Throughout his life, Wilkins had sought answers to spiritual questions and the truth about the possible existence of God. That enquiry had led him to attend seances and visit spiritual churches.

While he had searched for the lost Russian aviators in 1937/38, he had also conducted experiments in thought transference with a practicing spiritualist, Harold Sherman. When he was in the Arctic, Wilkins had sent ‘thought messages’ to Sherman in New York. Sherman had recorded his impressions and, at the completion of the search, the two men compared notes. The results were remarkably accurate and they jointly published the book Thoughts Through Space.

Sherman also introduced Wilkins to the Urantia Foundation, which was a group of people, based in Chicago, who were studying messages supposedly received from extra-terrestrial beings. The messages told of worlds beyond the known universe, and offered a scientific explanation of Christianity. Adam and Eve had been interplanetary travelers, sent to start a colony on Earth.
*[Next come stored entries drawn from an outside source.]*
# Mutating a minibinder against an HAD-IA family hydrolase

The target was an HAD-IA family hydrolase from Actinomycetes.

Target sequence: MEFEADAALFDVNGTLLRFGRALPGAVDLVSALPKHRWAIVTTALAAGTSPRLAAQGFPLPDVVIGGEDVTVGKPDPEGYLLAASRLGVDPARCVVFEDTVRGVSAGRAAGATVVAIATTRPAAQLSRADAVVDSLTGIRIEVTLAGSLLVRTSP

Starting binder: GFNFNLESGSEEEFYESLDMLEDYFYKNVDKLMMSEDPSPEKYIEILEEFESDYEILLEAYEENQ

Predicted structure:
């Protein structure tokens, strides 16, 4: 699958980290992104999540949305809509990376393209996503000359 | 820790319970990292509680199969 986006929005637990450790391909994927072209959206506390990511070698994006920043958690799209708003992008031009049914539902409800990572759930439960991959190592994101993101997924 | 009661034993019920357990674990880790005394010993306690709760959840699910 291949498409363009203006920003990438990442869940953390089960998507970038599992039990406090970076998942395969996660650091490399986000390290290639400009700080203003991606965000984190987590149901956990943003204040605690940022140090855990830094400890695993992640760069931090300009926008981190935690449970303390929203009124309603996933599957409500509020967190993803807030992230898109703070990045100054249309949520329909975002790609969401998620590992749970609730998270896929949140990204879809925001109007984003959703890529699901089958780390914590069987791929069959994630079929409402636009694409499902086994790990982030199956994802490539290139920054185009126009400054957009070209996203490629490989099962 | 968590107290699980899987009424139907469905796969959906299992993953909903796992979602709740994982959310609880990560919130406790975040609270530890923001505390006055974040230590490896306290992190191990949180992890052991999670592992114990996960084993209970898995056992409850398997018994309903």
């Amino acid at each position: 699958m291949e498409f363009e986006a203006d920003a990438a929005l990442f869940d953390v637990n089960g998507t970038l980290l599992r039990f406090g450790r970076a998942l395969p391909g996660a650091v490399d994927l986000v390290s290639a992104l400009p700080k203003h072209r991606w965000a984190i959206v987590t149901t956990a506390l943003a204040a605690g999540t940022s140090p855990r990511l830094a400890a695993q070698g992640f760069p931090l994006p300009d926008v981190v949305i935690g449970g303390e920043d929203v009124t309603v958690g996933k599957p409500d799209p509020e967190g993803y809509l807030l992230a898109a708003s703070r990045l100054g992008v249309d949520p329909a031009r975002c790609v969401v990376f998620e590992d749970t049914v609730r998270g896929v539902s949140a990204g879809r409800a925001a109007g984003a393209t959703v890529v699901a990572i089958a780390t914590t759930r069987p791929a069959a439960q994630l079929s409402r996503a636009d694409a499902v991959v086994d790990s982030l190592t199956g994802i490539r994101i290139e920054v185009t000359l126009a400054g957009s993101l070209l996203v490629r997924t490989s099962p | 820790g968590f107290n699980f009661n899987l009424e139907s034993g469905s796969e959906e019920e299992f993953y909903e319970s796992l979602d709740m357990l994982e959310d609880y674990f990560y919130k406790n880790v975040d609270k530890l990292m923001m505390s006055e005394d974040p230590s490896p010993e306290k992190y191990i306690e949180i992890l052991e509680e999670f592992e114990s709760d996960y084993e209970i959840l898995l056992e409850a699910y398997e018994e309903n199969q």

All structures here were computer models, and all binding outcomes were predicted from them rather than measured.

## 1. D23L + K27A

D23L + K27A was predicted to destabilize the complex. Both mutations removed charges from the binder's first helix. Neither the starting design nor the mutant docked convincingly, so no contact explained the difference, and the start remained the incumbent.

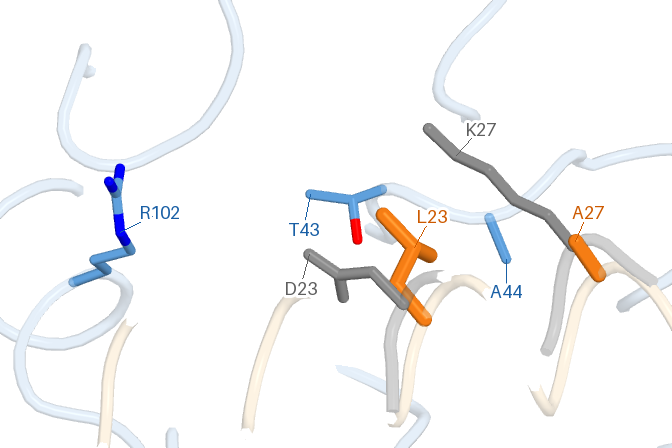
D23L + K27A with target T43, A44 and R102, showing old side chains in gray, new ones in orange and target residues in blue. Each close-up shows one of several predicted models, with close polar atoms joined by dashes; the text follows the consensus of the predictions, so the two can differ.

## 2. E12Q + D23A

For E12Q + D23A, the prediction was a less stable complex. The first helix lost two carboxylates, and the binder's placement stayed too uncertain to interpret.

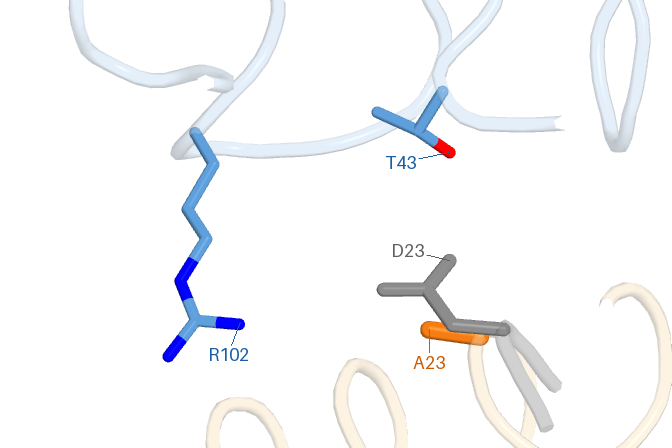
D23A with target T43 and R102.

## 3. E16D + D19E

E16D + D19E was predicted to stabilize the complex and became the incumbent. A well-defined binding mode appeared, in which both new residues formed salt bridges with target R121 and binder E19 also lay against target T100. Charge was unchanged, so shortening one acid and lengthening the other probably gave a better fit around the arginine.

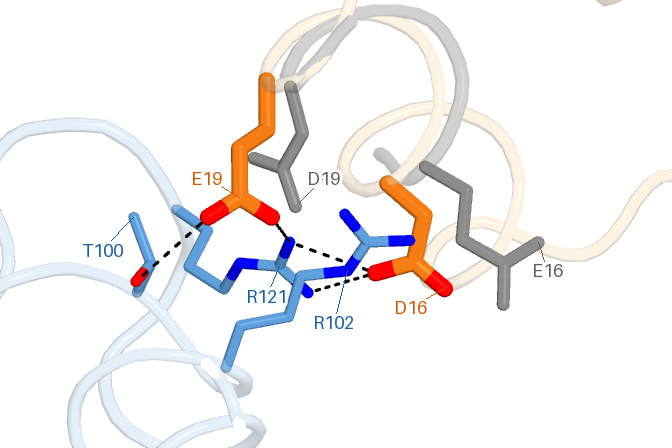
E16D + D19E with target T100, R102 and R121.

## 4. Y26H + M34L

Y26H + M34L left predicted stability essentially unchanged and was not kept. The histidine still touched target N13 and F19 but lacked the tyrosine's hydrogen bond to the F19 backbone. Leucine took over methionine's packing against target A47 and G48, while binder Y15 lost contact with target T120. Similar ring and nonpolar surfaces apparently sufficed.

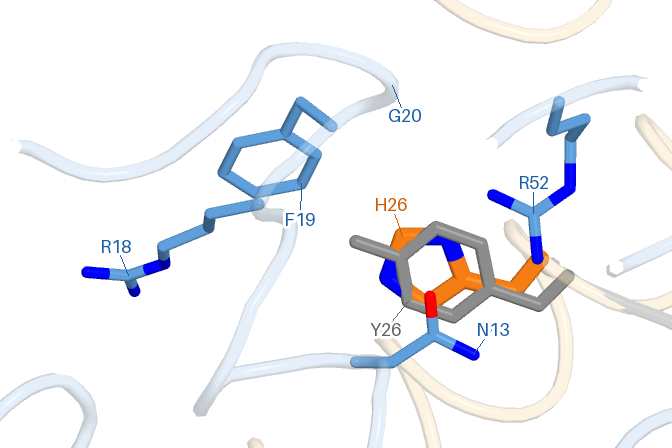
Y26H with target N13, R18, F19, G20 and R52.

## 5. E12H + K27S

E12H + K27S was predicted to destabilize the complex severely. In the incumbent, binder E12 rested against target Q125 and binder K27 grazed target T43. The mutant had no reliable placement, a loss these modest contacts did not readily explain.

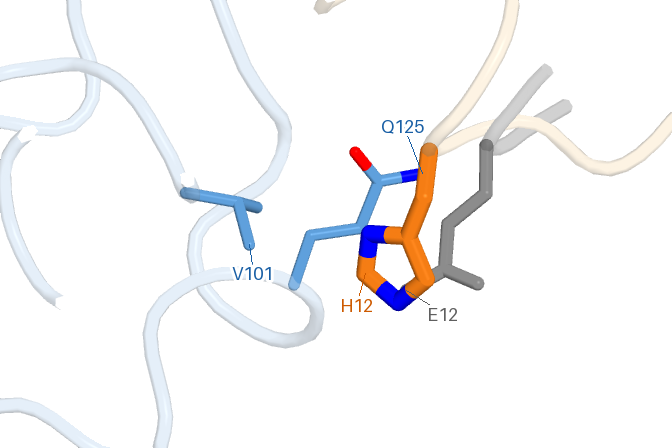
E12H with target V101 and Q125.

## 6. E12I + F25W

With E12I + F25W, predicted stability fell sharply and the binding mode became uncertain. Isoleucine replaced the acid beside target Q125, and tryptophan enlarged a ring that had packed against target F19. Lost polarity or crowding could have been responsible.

Later, as the colony grew, Jesus Christ had been sent to explain God’s message. In his dual quest for scientific knowledge and spiritual understanding, Wilkins studied the messages. He later donated money so that the Urantia Foundation could publish the messages as the 2,000-page Urantia Book in 1955. For the remainder of his life, Wilkins carried a copy of the book wherever he went.

During the 1950s he returned to Australia on a number of occasions to visit his family and the remains of his homestead at Mount Bryan East.

Wilkins’ ashes are scattered by the US Navy – Photo by Commander James F. Calvert from National Geographic

Early in 1957 he flew over the North Pole with the US Air Force. Later that year he made his last trip to Antarctica as a guest of the US Navy, during the International Geophysical Year.

On his return from Antarctica, he was a guest on board the US Navy nuclear submarine USS Skate, which was planning to cross the Arctic by travelling under the ice. At seventy years of age, Wilkins was seeing many of his plans and dreams come to fruition.

A few months later, he was living in his hotel room at Framingham, Massachusetts. It was 30 November 1958 and the ground around the hotel was covered in snow. Wilkins was working outside on his Chevrolet station wagon and, about 9.00 p.m. went up to his room. He suffered a heart attack and died.

Hearing of Wilkins’ death his many friends in the US armed forces organized for his ashes to be carried in the nuclear submarine Skate to the North Pole, where on 17 March 1959, they were scattered.